The payload of the four Cluster spacecraft dedicated to multipoint measurements in the earth's magnetosphere includes ion emitters that can emit currents up to a few tens of microamperes to partially compensate for the photoemission current originating at the spacecraft surfaces and thereby achieve a reduction in the spacecraft potential from values often as high as several tens of volts positive to values well below 10 V. This effect is highly desirable to improve on-board particle measurements, especially of electrons, by reducing the photoelectron flux into the sensors and by reducing the distortions of particle trajectories in the spacecraft sheath. On the other hand, a perfectly stable spacecraft potential precludes the utilization of the spacecraft as a plasma probe, including the useful technique to estimate ambient plasma density from the spacecraft potential. This paper shows that the small residual variations of the potential still allow the determination of ambient plasma density, albeit at reduced accuracy. We present an outline of the applied method with examples. In spring 2002, in the cusp region, the Cluster interspacecraft distances were well below 1000 km. For selected intervals, the potentials of controlled and uncontrolled spacecraft are compared, taking advantage of the fact that the ion emitters were not operating on all spacecraft. Special considerations regarding the secondary electron production and its effect on the controlled spacecraft potential were found to be necessary, and examples of this aspect are presented as well. Finally, the effect of the potential control on the double-probe electric field measurements is assessed.
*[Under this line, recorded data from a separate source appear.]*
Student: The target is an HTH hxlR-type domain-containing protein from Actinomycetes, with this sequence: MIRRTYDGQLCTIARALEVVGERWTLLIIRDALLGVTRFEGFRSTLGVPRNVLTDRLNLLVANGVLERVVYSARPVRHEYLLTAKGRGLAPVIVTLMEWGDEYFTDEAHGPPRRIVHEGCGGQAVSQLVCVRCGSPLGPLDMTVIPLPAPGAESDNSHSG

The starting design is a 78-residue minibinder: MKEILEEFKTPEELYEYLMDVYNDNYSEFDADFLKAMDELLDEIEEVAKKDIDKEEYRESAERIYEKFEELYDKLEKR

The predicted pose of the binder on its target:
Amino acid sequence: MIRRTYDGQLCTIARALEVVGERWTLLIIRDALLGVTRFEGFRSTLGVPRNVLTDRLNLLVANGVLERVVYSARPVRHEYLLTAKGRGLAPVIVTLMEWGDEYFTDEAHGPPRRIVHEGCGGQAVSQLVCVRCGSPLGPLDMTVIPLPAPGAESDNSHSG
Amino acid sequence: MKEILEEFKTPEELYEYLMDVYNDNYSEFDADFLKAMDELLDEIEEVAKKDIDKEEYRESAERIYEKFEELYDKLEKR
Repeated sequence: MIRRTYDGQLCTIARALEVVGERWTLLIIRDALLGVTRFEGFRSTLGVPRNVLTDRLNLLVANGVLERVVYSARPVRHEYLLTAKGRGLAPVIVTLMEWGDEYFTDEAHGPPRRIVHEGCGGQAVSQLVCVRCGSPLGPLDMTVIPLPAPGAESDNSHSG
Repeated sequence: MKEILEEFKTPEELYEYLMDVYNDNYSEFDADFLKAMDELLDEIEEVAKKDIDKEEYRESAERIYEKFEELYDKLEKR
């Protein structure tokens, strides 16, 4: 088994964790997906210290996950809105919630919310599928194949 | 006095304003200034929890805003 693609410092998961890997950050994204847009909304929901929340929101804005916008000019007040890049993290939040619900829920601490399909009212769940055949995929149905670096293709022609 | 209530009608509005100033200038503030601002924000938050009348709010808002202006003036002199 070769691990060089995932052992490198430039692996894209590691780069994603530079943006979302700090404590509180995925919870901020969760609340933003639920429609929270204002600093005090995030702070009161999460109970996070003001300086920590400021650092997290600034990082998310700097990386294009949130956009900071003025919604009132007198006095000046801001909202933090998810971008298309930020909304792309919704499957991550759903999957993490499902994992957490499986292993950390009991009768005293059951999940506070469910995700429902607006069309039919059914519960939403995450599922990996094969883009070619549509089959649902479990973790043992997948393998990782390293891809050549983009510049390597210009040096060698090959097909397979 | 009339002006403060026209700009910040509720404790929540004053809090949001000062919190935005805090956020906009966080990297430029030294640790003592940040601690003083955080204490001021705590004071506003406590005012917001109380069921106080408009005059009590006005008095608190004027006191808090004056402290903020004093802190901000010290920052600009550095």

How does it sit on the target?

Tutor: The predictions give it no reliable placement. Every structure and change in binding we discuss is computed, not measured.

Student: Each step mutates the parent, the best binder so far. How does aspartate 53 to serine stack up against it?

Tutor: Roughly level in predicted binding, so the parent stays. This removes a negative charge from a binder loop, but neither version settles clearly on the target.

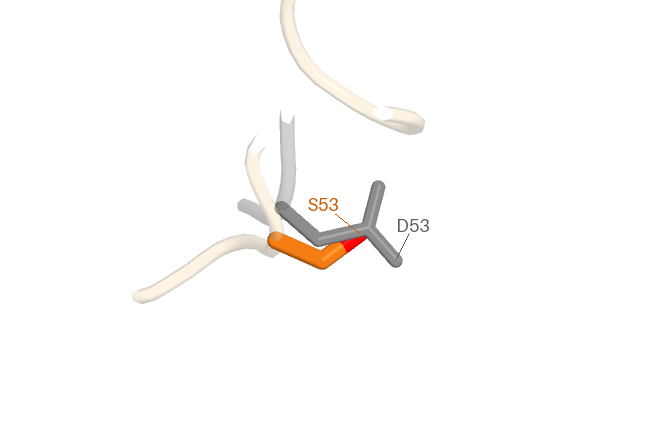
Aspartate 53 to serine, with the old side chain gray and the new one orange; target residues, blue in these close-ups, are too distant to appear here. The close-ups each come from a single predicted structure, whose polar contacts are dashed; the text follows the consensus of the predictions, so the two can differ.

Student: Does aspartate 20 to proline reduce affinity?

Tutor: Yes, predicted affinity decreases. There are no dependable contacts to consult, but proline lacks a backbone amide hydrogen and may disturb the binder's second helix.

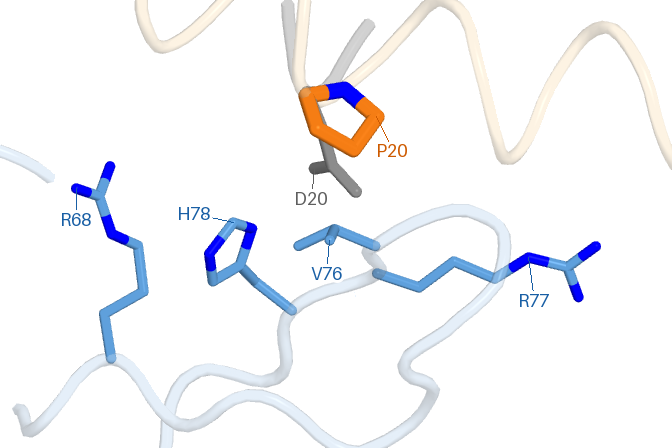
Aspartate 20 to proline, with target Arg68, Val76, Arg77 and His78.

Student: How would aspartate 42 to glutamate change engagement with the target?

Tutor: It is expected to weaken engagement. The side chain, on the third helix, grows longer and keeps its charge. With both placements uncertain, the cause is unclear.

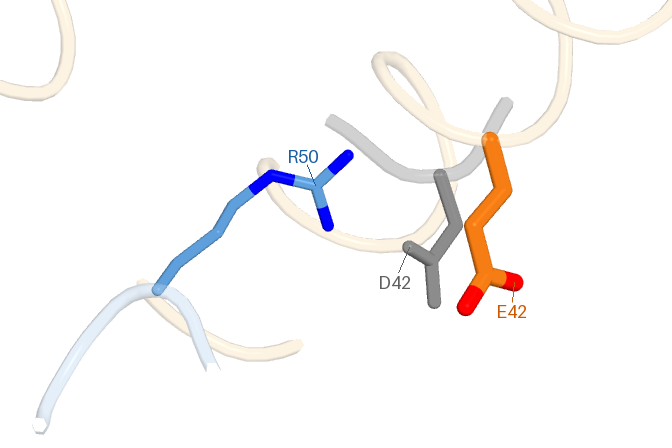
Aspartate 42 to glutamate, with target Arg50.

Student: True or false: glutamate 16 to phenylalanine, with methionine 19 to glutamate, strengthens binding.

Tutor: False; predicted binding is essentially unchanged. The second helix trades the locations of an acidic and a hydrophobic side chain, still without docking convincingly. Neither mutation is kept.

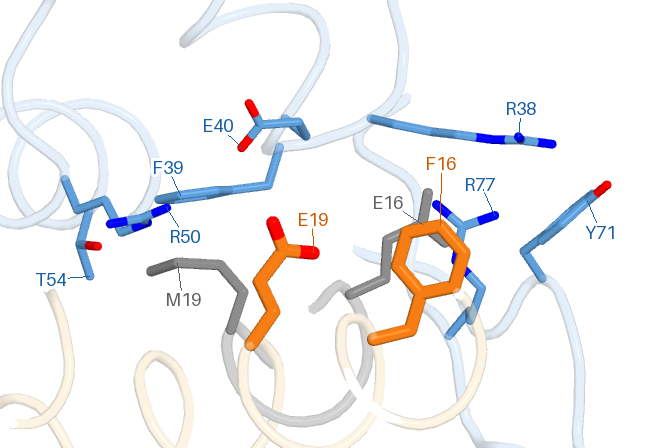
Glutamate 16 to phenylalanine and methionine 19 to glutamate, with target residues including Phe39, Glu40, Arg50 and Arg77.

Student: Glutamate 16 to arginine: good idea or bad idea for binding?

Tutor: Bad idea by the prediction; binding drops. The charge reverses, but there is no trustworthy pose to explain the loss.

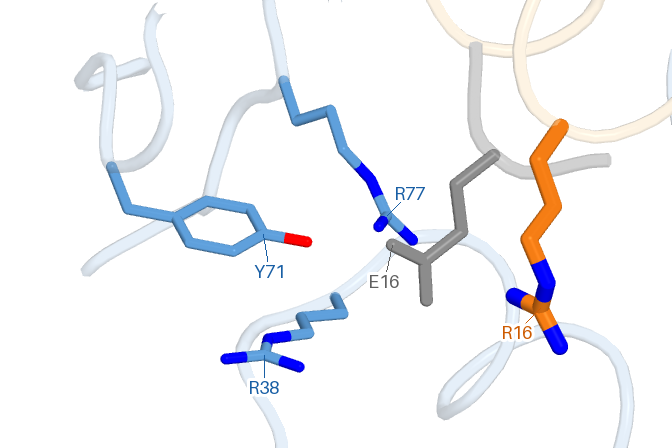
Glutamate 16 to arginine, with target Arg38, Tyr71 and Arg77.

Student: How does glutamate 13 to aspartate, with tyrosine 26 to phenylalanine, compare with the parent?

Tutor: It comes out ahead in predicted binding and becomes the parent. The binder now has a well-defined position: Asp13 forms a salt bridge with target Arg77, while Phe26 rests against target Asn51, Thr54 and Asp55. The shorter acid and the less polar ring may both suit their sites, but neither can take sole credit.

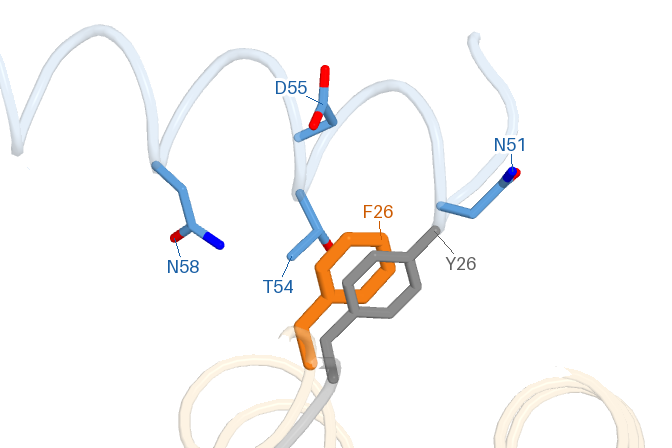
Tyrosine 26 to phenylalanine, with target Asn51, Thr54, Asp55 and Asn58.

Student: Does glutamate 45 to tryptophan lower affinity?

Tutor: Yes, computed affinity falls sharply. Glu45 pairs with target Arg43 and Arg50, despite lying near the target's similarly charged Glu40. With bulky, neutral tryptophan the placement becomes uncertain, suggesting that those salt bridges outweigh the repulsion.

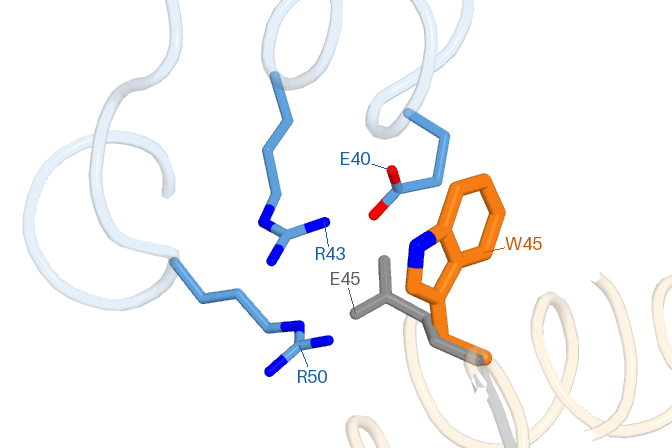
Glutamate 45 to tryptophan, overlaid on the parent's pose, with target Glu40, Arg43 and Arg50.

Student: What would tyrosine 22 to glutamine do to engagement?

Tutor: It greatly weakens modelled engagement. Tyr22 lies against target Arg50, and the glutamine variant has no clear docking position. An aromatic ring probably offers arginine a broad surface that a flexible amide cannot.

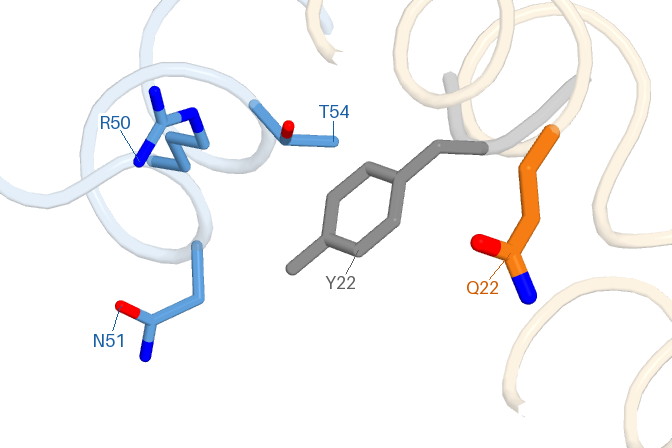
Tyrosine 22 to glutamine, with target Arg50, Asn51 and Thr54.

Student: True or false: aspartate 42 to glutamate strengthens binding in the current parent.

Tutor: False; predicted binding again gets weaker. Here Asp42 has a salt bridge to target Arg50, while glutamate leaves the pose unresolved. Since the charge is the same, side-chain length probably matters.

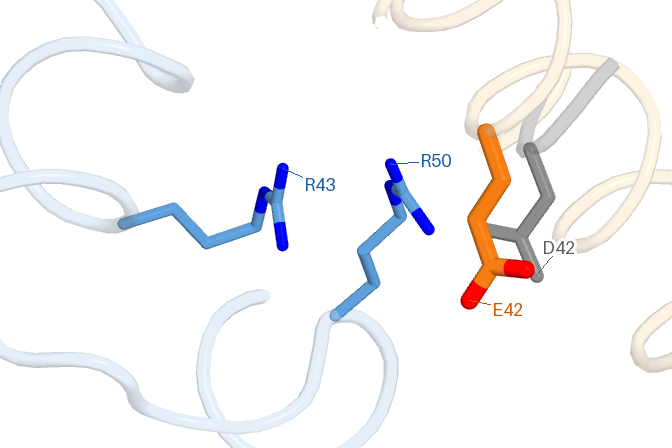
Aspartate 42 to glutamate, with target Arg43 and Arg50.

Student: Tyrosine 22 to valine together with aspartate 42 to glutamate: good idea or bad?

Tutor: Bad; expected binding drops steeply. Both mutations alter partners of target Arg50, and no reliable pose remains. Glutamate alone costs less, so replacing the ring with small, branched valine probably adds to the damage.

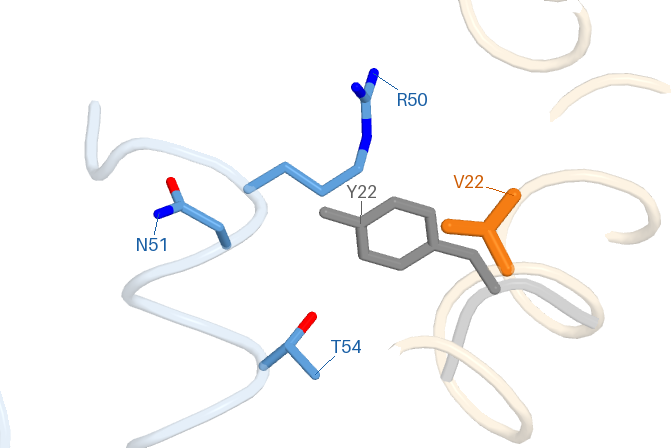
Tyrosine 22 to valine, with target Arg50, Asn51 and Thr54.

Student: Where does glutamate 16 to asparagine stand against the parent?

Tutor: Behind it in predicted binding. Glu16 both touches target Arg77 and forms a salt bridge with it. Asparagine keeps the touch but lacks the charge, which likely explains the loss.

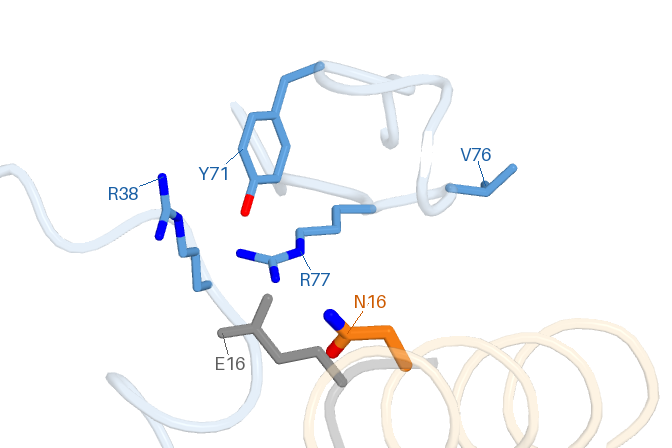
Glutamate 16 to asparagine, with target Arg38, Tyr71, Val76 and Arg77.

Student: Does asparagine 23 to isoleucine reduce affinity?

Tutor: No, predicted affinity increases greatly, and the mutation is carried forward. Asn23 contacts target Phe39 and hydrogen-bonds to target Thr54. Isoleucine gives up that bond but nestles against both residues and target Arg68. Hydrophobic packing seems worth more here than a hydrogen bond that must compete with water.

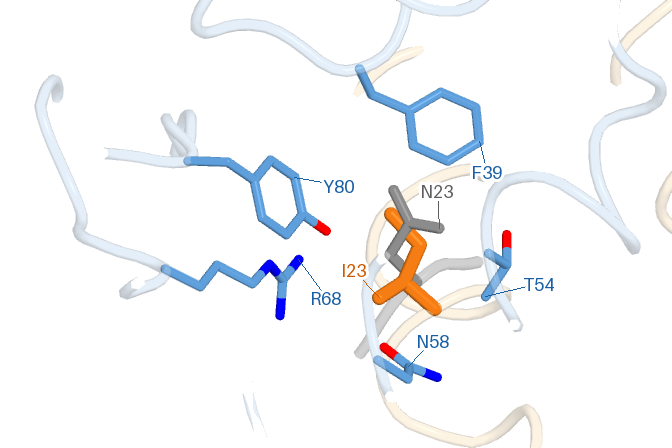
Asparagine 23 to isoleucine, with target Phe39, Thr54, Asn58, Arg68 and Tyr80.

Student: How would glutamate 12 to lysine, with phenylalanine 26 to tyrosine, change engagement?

It is found that the normal sun-aligned offset of the electric field caused by the asymmetric spatial distribution of photoelectrons around the spacecraft can be affected by the potential control. Nonetheless, the information about plasma density is not lost when active spacecraft potential control (ASPOC) is applied. This is also relevant for future missions with ASPOC, particularly the NASA Magnetospheric Multiscale mission launched in March 2015. Regular intercalibration of controlled and uncontrolled potentials is nonetheless advisable to increase the reliability of the method.